Tausendfach zeigen wir den Tod in den Medien, fiktive und echte Tode – ist das ein Versuch, den Schrecken zu bannen? Sind wir, wie die Gaffer auf der Autobahn, vom Grusel fasziniert? Facebook schaffte es nicht, die vielen Kopien der Terrorvi-deos zu löschen, die in Windeseile ins Netz ge-stellt wurden. Geben wir denen keine Chance, die Gewalt verherrlichen! Wenden wir uns den Opfern zu und stehen ihnen bei, wie die Neuseeländer nach dem Massaker von Christchurch!
„Ich will hier bei dir stehen. Ich will mich neben deine Mutter und ihre Schwester stellen, neben Maria von Magdala und den Jünger, den du liebst. Warum hat er keinen Namen? Meint der Evangelist sich selbst? Oder kann ich deine Jüngerin, dein Jünger sein? Von dir geliebt, ja, aber kann ich dir folgen? Ich will hier bei dir stehen, verachte mich doch nicht, lass mich bei dir und bei den Deinen sein.“
Sie sind einfach da, vier Menschen, eng mit Jesus verbunden. Sie halten es aus, die Sterbenden zu sehen, ihre Angst zu spüren, ihr Stöhnen und Schreien zu hören. Es mag der Mutter und den Freunden das Herz zerreißen, aber sie bleiben da. Es braucht Menschen, die nicht weglaufen vor dem Schrecken: Sanitäter, Ärztinnen, Polizis-tinnen, Pfleger, Seelsorger, Feuerwehrleute und viele andere. Es braucht uns als Nachbarn, Mitmenschen, Freunde, dass wir zu denen in Not gehen und bei ihnen bleiben, dass wir Angst oder auch Ekel überwinden und uns anrühren lassen vom Leid. Wir sind nötig als wache Zeitgenossen, dass wir bei denen bleiben, denen Unrecht und Gewalt geschieht.

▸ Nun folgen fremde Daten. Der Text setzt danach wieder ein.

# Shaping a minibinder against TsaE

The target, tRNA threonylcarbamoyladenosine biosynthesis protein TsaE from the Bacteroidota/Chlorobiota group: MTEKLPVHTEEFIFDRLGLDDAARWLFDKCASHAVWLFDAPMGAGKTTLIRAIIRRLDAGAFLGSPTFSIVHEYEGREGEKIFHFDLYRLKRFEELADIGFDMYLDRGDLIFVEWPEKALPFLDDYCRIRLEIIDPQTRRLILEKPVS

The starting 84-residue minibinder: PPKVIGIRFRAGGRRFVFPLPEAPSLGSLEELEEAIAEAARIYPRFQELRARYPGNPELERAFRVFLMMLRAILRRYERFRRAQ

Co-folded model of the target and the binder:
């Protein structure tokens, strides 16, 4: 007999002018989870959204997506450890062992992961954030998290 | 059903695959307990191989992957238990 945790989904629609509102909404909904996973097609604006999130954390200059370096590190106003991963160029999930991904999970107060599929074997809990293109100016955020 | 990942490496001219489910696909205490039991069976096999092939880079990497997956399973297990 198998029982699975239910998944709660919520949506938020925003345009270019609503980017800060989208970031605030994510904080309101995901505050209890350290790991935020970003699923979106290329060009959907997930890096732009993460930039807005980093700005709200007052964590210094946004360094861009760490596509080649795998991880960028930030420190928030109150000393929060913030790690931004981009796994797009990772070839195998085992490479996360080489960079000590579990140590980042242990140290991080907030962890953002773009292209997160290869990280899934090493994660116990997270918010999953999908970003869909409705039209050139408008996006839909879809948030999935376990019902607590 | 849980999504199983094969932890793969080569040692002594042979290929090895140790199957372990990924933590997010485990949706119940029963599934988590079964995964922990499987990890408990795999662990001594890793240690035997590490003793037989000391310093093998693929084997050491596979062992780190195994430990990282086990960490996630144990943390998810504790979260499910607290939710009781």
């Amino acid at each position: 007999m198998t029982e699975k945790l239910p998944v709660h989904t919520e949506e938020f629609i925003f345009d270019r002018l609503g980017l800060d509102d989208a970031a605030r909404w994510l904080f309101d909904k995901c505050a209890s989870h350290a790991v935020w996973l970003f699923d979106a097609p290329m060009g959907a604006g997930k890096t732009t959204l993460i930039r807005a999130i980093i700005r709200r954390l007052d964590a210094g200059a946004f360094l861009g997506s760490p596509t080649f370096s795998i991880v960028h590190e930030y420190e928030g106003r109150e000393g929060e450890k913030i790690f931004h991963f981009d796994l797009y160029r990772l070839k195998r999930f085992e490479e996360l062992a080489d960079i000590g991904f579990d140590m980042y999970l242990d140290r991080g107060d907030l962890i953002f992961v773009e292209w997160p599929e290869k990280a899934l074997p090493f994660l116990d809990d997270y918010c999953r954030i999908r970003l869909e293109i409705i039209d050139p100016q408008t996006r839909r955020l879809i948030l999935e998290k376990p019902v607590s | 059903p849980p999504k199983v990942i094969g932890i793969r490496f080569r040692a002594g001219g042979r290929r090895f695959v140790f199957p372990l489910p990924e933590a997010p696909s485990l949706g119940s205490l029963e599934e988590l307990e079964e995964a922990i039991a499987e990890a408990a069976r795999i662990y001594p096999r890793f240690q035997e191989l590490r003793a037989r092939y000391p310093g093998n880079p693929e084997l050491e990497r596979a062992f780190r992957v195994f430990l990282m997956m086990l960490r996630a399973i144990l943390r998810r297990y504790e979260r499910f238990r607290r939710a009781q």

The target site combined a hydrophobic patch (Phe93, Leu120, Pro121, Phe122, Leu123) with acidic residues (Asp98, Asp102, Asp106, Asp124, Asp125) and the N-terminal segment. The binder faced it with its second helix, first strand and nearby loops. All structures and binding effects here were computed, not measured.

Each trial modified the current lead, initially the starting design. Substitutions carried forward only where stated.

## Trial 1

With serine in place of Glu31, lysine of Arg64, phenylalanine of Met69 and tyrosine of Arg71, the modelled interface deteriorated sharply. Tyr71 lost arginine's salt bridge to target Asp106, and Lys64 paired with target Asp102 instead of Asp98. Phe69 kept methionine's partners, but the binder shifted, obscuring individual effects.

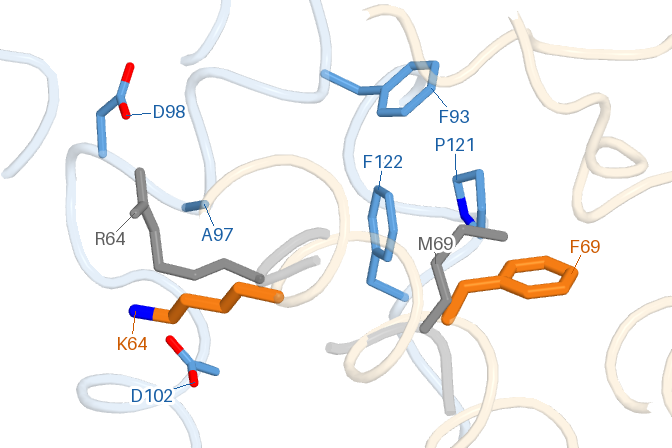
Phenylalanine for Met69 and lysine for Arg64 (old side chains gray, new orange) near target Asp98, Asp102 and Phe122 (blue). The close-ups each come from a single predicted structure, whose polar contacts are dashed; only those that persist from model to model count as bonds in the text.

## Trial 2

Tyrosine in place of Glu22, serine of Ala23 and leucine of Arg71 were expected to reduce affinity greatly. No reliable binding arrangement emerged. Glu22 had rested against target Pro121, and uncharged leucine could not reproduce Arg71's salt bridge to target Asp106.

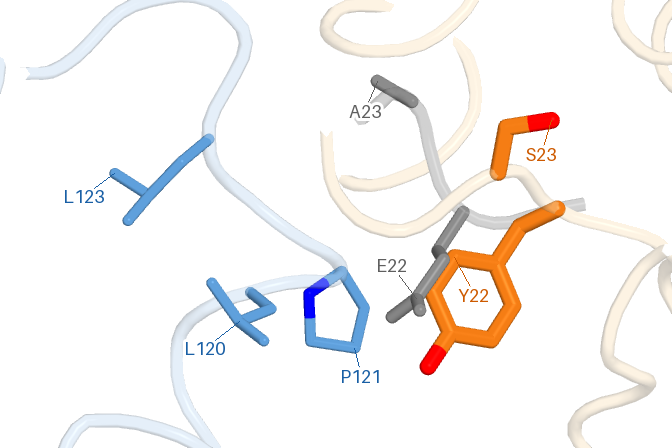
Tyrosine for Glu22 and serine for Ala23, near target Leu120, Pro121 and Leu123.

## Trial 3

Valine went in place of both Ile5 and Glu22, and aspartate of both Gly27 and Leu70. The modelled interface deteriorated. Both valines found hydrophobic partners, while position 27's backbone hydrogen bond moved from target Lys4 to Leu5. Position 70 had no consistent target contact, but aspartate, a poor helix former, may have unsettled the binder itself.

Vier Menschen bleiben bei Jesus. Sie lassen sich nicht abhalten von denen, die ihn verspotten. Sie überwinden die Angst vor den Soldaten, die den Verurteilten die Kleider vom Leib reißen, sie an die Balken binden oder nageln und sich die Zeit mit Würfeln vertreiben, während sie auf den Tod der Gekreuzigten warten.
Vier Menschen lassen sich von dem Grauen und der unmenschlichen Gewalt nicht vertreiben. Sie bleiben stehen bei Jesus. Jesus spürt ihre Nähe und kann noch kurz vor seinem Tod mit ihnen fühlen und für sie da sein. Jesus stirbt, aber seine Liebe und Herzlichkeit sind ungebrochen. „Siehe, das ist dein Sohn. Siehe, das ist deine Mutter. Tröstet einander, passt auf einander auf, seid füreinander da.“ So sinnlos und grausam ist sein Sterben, aber Jesus bleibt sich treu. Er liebt die Seinen bis zum Schluss.
Versuchen wir, ihm zu folgen! Lassen wir uns nicht verhärten und abstumpfen von der Gewalt in unserer Welt! Antworten wir auf den Hass mit Menschlichkeit!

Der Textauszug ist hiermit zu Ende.